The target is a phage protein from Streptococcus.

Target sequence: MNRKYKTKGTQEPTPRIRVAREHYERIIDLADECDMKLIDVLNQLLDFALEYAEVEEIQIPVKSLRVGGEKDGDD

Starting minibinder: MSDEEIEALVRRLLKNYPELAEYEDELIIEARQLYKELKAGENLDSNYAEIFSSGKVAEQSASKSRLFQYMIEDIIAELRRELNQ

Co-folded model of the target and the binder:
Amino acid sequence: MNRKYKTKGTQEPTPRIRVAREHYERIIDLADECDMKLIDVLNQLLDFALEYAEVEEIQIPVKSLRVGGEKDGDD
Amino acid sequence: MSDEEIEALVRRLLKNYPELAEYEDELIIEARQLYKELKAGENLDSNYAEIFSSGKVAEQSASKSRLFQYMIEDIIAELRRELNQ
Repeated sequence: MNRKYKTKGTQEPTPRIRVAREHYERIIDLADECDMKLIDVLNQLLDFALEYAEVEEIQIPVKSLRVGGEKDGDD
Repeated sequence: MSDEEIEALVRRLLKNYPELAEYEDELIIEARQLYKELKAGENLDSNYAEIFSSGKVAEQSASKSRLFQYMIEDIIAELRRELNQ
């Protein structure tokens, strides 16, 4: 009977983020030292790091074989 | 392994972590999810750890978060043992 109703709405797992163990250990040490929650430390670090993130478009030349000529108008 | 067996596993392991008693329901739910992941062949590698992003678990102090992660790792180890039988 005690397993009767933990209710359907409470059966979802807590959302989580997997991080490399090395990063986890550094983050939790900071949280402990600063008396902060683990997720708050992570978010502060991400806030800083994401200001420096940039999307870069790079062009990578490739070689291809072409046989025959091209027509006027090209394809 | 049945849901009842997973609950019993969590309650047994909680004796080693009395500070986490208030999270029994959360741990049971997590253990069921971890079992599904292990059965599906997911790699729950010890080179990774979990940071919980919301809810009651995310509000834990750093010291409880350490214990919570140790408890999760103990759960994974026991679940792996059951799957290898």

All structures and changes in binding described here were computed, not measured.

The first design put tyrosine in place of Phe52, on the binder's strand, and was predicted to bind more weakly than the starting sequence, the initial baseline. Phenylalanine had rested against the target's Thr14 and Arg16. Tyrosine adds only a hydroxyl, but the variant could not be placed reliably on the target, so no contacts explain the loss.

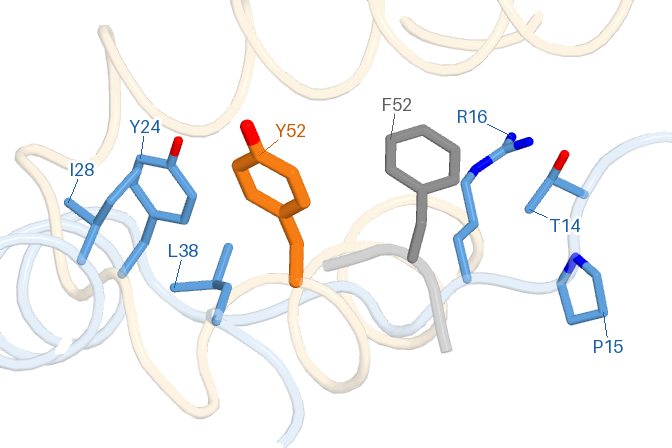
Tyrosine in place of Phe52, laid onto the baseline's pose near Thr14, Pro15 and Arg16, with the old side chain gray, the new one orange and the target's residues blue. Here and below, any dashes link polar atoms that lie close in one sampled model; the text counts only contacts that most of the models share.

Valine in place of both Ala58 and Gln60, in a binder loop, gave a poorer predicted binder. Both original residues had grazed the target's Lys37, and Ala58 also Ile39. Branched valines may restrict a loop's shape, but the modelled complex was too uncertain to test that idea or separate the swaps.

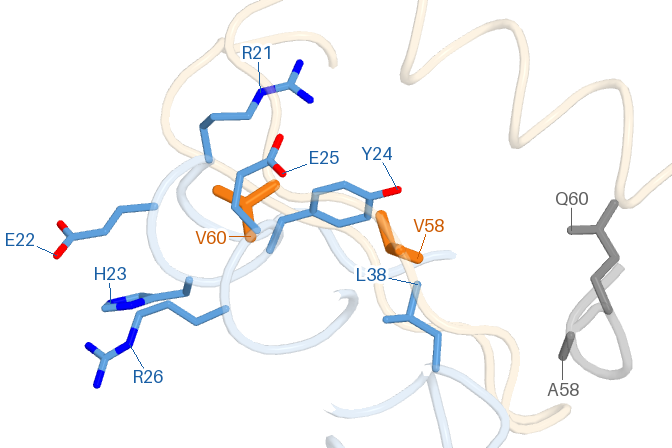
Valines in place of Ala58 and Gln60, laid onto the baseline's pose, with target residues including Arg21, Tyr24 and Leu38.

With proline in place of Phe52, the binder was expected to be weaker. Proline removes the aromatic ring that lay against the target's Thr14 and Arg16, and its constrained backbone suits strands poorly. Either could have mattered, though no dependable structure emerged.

Exercise description
Copy out the data above word for word, starting at its first line and ending with the line that contains "The first design".

Completed task
The target is a phage protein from Streptococcus.

Target sequence: MNRKYKTKGTQEPTPRIRVAREHYERIIDLADECDMKLIDVLNQLLDFALEYAEVEEIQIPVKSLRVGGEKDGDD

Starting minibinder: MSDEEIEALVRRLLKNYPELAEYEDELIIEARQLYKELKAGENLDSNYAEIFSSGKVAEQSASKSRLFQYMIEDIIAELRRELNQ

Co-folded model of the target and the binder:
Amino acid sequence: MNRKYKTKGTQEPTPRIRVAREHYERIIDLADECDMKLIDVLNQLLDFALEYAEVEEIQIPVKSLRVGGEKDGDD
Amino acid sequence: MSDEEIEALVRRLLKNYPELAEYEDELIIEARQLYKELKAGENLDSNYAEIFSSGKVAEQSASKSRLFQYMIEDIIAELRRELNQ
Repeated sequence: MNRKYKTKGTQEPTPRIRVAREHYERIIDLADECDMKLIDVLNQLLDFALEYAEVEEIQIPVKSLRVGGEKDGDD
Repeated sequence: MSDEEIEALVRRLLKNYPELAEYEDELIIEARQLYKELKAGENLDSNYAEIFSSGKVAEQSASKSRLFQYMIEDIIAELRRELNQ
């Protein structure tokens, strides 16, 4: 009977983020030292790091074989 | 392994972590999810750890978060043992 109703709405797992163990250990040490929650430390670090993130478009030349000529108008 | 067996596993392991008693329901739910992941062949590698992003678990102090992660790792180890039988 005690397993009767933990209710359907409470059966979802807590959302989580997997991080490399090395990063986890550094983050939790900071949280402990600063008396902060683990997720708050992570978010502060991400806030800083994401200001420096940039999307870069790079062009990578490739070689291809072409046989025959091209027509006027090209394809 | 049945849901009842997973609950019993969590309650047994909680004796080693009395500070986490208030999270029994959360741990049971997590253990069921971890079992599904292990059965599906997911790699729950010890080179990774979990940071919980919301809810009651995310509000834990750093010291409880350490214990919570140790408890999760103990759960994974026991679940792996059951799957290898």

All structures and changes in binding described here were computed, not measured.

The first design put tyrosine in place of Phe52, on the binder's strand, and was predicted to bind more weakly than the starting sequence, the initial baseline. Phenylalanine had rested against the target's Thr14 and Arg16. Tyrosine adds only a hydroxyl, but the variant could not be placed reliably on the target, so no contacts explain the loss.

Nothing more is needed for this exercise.